I can’t measure God’s goodness. But friends have been praying for me. And God has been speaking to me. It’s a strange and wonderful place to be. To continually trust in God’s character and not trust or look at my circumstances.
My friend told me a story the other day. She has a pool in her backyard. And here in California, lizards abound. And like every backyard in Southern California, my friend has lizards. The female lizards lay eggs, then the eggs hatch, and tiny little lizards come out with no supervision. She said, they always end up in her pool. So the other day, she went out to her backyard to do something and spotted a tiny lizard floating in her pool. She went to scoop him up, and realized he was still alive. She saved the little guy. While she was scooping up that lizard, she spotted another one. She scooped him out of the pool, and he was alive too. She brought them to dry ground and let them go. She saved two lizard lives that day. Then she reminded me of the verse:
Matt. 10:29-31 “Are not two sparrows sold for a cent? And yet not one of them will fall to the ground apart from you Father. But the very hairs of your head are all numbered. So do not fear; you are more valuable than many sparrows.”
God saved two tiny little lizard’s lives that day. How much more significant am I?
This is the sweetness of this waiting time.

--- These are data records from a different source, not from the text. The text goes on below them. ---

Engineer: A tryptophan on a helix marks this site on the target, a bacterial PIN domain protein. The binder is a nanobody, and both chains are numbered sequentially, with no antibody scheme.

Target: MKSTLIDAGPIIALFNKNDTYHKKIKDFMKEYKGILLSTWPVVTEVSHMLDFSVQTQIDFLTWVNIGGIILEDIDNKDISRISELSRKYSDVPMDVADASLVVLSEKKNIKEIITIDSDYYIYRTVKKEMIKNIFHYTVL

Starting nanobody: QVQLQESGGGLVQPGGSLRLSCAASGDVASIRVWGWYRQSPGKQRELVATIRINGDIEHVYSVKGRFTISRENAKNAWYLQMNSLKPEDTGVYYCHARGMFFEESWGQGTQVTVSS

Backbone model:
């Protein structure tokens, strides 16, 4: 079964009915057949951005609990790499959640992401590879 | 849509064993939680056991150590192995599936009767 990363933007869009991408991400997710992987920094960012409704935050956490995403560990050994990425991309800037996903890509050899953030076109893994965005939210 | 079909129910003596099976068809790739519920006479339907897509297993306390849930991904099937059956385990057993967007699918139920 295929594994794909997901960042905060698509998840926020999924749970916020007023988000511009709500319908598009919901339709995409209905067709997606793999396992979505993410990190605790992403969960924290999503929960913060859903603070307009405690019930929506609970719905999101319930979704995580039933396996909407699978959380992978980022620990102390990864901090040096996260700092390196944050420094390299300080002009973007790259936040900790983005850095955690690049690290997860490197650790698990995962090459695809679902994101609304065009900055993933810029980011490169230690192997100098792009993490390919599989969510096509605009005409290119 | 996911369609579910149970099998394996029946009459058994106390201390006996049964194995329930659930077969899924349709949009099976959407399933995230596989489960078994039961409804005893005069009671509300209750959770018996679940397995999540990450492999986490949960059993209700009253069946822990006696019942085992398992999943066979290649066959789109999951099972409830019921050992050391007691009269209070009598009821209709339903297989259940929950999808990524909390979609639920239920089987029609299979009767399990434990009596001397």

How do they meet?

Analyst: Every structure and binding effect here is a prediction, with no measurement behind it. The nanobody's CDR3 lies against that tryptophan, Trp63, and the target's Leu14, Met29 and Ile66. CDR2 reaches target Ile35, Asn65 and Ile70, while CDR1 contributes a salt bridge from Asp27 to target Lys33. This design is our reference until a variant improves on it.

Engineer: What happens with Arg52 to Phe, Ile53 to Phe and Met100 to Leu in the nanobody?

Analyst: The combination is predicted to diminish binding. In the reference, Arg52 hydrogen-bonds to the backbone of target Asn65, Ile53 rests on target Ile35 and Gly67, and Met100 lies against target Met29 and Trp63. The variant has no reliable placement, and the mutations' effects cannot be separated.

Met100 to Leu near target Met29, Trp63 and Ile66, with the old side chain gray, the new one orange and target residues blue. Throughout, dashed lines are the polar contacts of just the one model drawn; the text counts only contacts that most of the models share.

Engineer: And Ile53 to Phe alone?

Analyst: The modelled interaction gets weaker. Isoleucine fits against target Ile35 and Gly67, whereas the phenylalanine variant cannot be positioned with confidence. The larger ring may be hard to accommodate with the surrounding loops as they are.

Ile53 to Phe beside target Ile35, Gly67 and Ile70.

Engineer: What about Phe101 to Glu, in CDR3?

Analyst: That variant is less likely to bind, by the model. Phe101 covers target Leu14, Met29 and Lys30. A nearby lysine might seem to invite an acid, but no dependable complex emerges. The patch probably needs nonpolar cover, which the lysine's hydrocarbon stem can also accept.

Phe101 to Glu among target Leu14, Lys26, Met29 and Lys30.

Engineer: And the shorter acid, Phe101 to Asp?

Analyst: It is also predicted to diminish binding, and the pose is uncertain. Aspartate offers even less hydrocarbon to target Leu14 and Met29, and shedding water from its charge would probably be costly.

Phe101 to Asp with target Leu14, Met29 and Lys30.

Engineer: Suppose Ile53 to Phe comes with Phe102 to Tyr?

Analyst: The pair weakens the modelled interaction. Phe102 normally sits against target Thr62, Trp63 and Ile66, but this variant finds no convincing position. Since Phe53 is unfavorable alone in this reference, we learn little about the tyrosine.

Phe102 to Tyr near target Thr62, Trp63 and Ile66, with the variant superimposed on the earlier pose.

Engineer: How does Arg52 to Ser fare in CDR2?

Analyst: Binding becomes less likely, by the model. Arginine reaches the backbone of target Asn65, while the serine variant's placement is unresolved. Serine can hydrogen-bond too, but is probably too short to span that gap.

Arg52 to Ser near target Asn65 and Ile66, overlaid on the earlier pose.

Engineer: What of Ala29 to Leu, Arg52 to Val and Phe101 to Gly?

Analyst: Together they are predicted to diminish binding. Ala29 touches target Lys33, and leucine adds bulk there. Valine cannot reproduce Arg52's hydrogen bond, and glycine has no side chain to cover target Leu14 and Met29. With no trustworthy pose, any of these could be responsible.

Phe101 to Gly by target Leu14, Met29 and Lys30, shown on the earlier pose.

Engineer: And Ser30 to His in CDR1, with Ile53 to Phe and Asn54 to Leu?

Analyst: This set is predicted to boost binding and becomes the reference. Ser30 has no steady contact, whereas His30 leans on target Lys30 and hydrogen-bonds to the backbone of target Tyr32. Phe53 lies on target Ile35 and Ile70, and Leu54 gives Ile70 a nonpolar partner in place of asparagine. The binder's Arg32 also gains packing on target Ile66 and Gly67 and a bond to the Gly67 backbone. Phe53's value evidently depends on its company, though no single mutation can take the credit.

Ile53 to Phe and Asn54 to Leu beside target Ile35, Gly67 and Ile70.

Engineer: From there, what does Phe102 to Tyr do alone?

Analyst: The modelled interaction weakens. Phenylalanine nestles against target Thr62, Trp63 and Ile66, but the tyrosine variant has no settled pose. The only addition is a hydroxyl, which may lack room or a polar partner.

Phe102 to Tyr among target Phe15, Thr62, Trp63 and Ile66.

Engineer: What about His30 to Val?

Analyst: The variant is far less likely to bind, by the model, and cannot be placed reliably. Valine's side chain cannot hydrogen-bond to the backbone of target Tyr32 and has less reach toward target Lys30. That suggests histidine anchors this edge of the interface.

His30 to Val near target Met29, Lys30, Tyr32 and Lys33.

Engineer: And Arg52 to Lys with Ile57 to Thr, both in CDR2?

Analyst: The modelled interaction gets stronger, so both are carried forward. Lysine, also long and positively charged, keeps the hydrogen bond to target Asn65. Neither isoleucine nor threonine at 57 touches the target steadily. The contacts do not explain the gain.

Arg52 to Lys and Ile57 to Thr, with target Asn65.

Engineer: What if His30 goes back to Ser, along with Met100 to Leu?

I remember a relative I have, who was diagnosed with a brain tumor. He was a Christian. The doctors didn’t know if the tumor was cancer or not. They wouldn’t know, until they gave him brain surgery to pull out the tumor. So during this time, everyday was a gift to him. He didn’t know if he ever had more than that day to live on this planet. So he drew near to God, in the waiting time. Then, he finally had the surgery, and there was no cancer and they were able to remove the tumor with no side effects. When I talked to him, he said he missed that time, before the surgery – the waiting time. He felt closer to God than he ever felt in his life.
And that’s where I am, in the waiting time. I don’t like to wait for anything, but this is a sweet time. God says He is near to those who wait on Him. I feel His presence. I am becoming still, like He asks us to. I am humbled by Him. He speaks to me. This is a good time. The verses that say how much He loves me are becoming real. When I remind myself of them, it takes away the fear and anxiety.
I wouldn’t have chosen it, if I had a choice. But this really is a good place to be. It’s refining me. It’s a good review of who God really is. It’s a sweet thing to be in the waiting time. I know, when things work out, how much sweeter it will all be.
So friend, don’t be afraid of the waiting time. It’s sweeter than I can ever explain to you. That’s why God asks us to wait, sometimes. Because we get to draw near to Him and experience a sweetness that’s indescribable.